By the early 14th Century, it was not only a part of Indian cuisine but also food fit for a king. Amir Khusrao, prolific poet of Delhi royalty, observed in 1300 that the royal set seemed partial to the "samosa prepared from meat, ghee, onion and so on". In 1334, the renowned traveller Ibn Battuta wrote about the sambusak: "minced meat cooked with almonds, pistachios, onions and spices placed inside a thin envelop of wheat and deep-fried in ghee". And the samosa obtained a royal stamp with its inclusion in the Ain-i-Akbari which declared that among dishes cooked with wheat there is the qutab, "which the people of Hind called the sanbusa".

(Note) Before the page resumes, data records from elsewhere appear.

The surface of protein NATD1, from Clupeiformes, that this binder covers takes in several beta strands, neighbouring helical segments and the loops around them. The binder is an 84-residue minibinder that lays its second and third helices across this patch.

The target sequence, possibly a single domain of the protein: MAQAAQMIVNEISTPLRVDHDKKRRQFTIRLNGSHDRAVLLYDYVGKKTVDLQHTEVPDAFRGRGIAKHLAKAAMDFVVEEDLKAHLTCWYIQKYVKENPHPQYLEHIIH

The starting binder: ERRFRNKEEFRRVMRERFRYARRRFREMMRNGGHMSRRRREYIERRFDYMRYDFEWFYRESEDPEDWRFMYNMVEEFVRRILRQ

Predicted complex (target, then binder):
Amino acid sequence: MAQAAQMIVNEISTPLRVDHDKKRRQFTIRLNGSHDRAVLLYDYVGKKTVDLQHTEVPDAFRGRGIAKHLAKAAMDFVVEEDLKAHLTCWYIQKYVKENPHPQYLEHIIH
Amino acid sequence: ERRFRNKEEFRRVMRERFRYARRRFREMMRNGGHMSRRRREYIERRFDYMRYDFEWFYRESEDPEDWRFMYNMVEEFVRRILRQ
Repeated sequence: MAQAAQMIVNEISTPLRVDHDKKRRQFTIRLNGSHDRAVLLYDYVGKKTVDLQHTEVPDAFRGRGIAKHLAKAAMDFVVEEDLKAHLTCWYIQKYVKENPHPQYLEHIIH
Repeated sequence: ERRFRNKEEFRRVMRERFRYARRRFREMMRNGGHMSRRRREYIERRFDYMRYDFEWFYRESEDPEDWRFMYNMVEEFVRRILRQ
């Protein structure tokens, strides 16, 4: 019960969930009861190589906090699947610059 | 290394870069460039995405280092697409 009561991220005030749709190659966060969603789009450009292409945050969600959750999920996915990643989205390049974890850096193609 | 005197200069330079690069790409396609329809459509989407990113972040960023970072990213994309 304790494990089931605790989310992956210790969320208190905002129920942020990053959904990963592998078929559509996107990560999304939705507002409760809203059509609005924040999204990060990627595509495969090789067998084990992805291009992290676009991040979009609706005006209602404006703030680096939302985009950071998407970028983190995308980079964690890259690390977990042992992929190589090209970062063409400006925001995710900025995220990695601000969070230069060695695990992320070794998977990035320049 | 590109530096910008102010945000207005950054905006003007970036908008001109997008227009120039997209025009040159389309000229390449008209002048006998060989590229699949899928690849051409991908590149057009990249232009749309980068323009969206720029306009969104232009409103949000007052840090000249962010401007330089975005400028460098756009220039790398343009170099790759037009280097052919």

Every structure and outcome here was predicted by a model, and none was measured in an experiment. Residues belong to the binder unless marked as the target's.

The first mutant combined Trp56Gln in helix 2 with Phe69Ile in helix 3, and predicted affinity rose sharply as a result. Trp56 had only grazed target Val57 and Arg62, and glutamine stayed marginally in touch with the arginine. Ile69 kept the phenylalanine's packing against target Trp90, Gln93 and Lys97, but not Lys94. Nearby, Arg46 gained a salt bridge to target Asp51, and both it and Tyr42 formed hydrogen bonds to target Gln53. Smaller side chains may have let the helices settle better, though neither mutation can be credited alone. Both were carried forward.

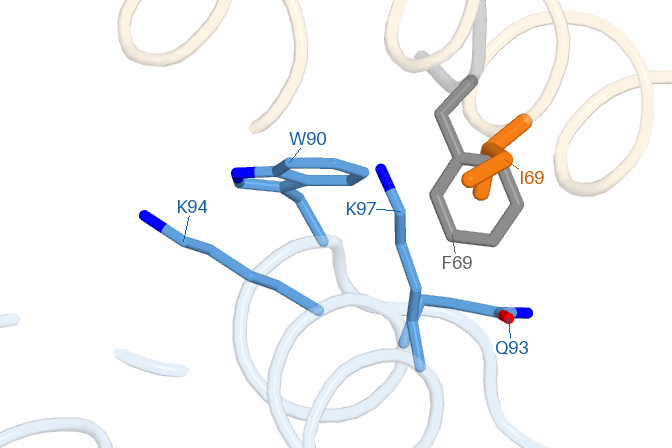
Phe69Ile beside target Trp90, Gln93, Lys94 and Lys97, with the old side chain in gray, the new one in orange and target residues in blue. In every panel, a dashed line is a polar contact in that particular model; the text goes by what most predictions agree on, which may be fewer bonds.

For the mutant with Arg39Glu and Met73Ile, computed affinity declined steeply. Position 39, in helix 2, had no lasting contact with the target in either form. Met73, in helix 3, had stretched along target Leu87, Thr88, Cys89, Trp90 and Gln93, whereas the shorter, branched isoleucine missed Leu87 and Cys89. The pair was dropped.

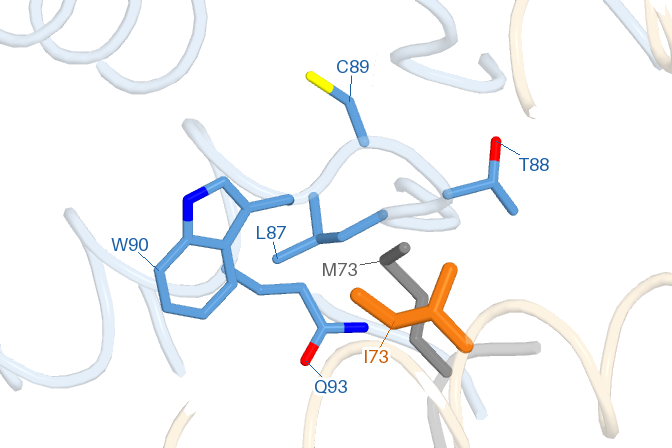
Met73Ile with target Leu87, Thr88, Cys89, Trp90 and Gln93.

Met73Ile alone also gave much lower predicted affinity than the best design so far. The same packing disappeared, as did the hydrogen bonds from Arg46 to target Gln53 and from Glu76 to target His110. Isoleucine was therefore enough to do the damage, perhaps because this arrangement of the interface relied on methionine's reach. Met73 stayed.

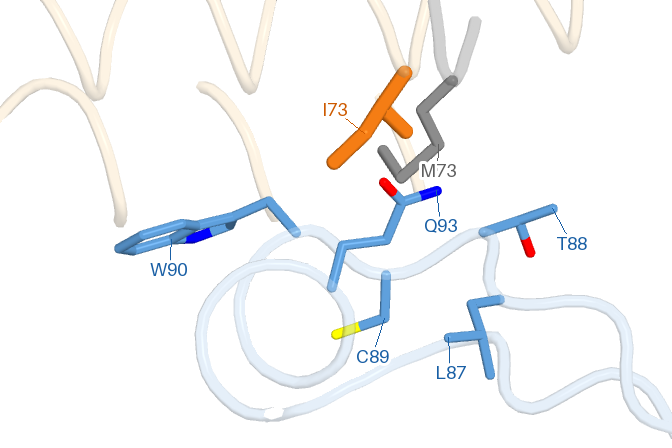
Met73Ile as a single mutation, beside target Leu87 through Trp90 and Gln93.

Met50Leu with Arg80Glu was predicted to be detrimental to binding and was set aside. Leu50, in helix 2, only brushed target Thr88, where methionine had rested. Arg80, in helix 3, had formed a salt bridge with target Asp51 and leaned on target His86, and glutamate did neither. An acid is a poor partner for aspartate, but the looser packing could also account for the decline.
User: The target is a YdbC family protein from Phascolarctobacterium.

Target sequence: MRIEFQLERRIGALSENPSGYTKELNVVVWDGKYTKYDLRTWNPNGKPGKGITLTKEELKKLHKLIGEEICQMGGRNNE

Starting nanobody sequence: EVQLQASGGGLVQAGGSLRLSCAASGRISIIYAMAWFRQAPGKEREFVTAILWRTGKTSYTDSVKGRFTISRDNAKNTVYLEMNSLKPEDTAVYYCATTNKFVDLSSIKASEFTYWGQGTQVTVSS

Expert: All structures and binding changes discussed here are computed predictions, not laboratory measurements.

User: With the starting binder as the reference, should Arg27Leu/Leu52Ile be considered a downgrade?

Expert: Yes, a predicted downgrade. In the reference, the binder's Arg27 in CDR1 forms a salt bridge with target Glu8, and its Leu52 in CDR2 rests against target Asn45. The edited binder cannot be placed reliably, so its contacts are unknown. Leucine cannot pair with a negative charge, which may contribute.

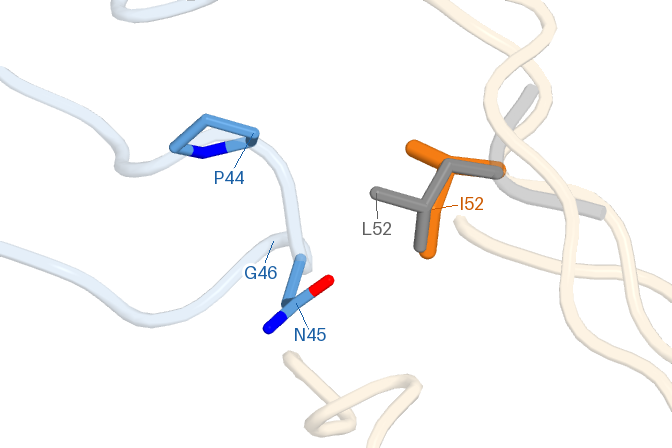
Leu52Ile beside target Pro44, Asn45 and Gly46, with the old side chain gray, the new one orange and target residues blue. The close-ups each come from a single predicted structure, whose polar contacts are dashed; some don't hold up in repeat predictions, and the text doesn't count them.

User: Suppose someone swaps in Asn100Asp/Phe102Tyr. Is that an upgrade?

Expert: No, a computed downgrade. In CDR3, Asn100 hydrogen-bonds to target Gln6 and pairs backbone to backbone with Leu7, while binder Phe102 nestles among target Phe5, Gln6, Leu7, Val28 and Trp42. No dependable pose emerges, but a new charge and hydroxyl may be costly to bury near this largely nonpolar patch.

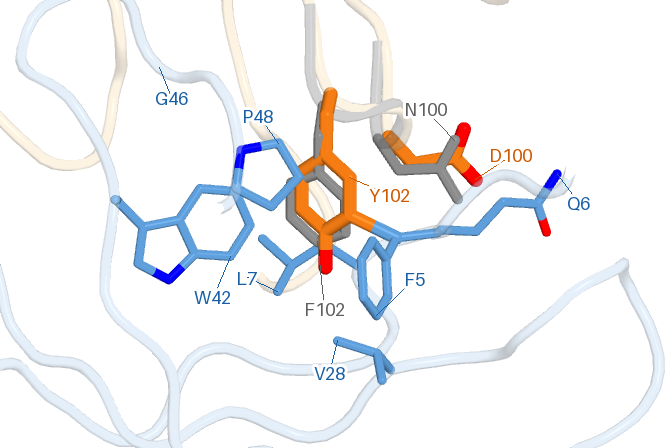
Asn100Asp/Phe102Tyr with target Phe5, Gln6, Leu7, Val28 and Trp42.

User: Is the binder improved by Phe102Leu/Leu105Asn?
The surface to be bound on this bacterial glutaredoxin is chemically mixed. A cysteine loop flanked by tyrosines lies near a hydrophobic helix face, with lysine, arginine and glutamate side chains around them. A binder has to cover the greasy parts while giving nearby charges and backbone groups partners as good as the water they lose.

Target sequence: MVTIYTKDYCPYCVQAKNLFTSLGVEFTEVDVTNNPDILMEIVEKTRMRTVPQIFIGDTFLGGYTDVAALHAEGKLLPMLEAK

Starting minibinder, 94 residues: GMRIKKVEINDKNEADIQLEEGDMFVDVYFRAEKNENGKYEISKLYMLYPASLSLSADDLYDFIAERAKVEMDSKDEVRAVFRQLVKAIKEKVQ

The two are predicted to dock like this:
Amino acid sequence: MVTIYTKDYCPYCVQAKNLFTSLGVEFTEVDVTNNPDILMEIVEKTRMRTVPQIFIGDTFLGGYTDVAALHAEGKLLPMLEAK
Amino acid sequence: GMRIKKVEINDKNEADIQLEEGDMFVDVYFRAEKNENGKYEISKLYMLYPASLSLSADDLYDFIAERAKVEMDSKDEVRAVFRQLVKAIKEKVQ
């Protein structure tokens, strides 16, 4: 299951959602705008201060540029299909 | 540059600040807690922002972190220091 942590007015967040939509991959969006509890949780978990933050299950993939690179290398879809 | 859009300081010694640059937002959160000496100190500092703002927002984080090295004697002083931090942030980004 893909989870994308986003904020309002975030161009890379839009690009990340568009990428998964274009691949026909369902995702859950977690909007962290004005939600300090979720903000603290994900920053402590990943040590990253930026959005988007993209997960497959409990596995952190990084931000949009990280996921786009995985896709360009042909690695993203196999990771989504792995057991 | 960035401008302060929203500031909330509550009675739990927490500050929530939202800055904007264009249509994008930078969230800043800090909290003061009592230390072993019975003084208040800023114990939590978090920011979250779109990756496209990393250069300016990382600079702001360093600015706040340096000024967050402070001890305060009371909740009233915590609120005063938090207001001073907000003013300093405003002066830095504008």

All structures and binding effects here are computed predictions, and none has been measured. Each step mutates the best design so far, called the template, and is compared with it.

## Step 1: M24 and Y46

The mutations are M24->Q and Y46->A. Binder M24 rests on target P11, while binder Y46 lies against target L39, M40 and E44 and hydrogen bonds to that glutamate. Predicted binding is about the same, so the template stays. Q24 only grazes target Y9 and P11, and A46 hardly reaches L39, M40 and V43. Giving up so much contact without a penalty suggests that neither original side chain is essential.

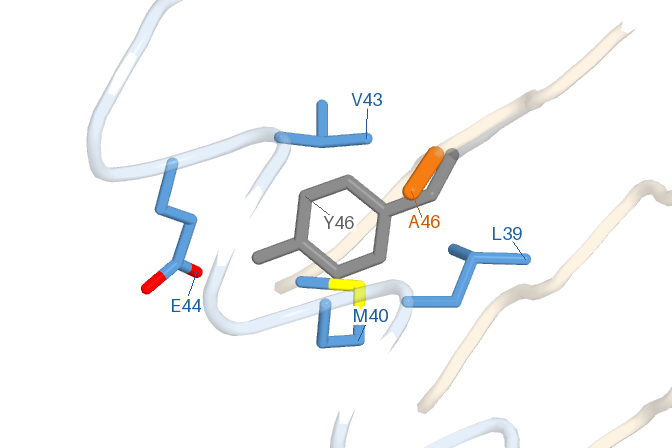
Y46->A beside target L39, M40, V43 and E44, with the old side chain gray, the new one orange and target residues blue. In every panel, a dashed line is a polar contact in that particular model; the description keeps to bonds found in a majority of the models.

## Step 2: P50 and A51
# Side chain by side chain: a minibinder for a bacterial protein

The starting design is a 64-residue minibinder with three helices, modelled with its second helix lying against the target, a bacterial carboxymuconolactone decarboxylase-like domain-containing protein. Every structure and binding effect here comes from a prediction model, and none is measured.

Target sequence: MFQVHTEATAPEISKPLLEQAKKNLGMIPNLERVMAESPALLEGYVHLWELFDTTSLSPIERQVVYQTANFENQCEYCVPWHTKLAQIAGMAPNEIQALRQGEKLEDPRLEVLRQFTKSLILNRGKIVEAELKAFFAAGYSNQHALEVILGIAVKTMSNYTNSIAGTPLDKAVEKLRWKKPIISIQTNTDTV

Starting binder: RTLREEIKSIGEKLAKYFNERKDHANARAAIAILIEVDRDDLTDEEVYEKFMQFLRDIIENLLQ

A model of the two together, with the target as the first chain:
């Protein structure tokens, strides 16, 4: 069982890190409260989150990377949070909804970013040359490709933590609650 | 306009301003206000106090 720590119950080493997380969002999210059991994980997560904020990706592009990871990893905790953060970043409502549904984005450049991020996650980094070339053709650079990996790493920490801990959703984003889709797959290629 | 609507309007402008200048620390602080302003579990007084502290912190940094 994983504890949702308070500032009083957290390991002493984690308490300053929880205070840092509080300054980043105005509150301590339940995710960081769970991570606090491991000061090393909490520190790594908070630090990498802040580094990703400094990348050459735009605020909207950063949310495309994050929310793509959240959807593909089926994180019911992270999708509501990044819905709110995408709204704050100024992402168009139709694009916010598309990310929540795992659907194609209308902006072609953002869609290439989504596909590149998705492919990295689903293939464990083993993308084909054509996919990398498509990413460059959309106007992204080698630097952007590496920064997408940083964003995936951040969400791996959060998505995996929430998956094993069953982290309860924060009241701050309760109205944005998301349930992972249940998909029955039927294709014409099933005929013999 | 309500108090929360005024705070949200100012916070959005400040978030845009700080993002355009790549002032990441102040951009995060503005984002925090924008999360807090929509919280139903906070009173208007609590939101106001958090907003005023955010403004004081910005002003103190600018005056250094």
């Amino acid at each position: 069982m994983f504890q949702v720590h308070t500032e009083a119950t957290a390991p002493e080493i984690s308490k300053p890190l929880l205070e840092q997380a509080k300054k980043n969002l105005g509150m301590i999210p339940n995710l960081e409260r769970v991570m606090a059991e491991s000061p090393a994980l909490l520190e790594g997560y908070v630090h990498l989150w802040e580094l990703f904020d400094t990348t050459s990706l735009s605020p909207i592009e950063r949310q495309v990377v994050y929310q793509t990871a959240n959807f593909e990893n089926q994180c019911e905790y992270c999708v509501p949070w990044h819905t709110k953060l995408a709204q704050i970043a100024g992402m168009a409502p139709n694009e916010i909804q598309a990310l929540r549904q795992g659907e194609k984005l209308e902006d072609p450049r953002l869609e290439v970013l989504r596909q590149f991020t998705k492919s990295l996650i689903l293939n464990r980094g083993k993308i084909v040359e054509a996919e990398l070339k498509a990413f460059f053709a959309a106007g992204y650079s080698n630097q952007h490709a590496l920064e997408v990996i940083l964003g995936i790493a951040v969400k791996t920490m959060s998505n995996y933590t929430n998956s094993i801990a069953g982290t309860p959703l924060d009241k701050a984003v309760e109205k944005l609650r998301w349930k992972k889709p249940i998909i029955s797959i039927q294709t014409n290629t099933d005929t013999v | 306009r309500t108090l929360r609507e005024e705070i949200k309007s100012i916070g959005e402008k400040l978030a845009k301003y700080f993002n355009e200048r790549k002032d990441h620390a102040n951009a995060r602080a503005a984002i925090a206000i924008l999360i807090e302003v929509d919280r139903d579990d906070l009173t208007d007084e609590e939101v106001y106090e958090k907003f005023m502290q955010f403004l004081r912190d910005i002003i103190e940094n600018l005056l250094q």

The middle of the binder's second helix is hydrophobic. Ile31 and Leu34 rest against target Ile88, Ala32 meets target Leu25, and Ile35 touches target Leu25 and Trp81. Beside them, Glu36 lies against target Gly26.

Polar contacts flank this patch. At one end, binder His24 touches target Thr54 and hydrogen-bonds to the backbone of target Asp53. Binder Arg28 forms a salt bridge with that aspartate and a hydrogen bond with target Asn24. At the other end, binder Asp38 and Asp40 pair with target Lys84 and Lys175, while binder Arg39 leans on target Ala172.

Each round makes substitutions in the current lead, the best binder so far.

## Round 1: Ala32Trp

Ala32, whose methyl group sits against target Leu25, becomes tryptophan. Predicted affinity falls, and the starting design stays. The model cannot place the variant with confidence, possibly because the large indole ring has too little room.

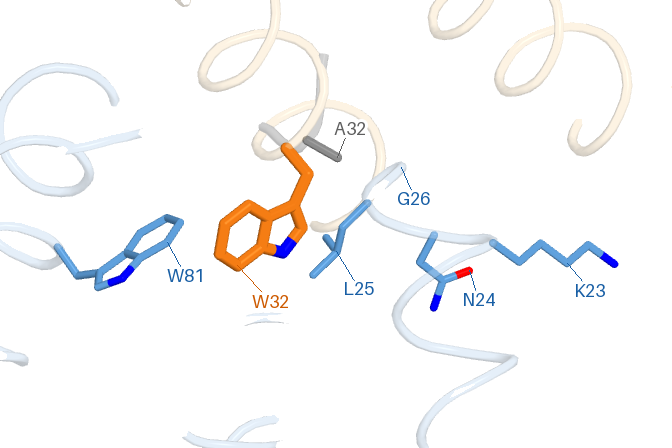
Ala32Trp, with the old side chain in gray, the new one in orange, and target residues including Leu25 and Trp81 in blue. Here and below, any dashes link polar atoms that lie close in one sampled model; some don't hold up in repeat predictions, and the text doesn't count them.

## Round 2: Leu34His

The current day samosas are small, crispy, flaky pastries that are usually deep-fried. They are stuffed with an assortment of fillings ranging from minced meat with herbs and spices to vegetables such as cauliflower and potatoes. In Bengal one finds samosas filled with sweetened reduced milk that go straight from the frying pan to a syrup wash. But whatever the filling, samosas are a treasured snack---the perfect companion to a cup of chai.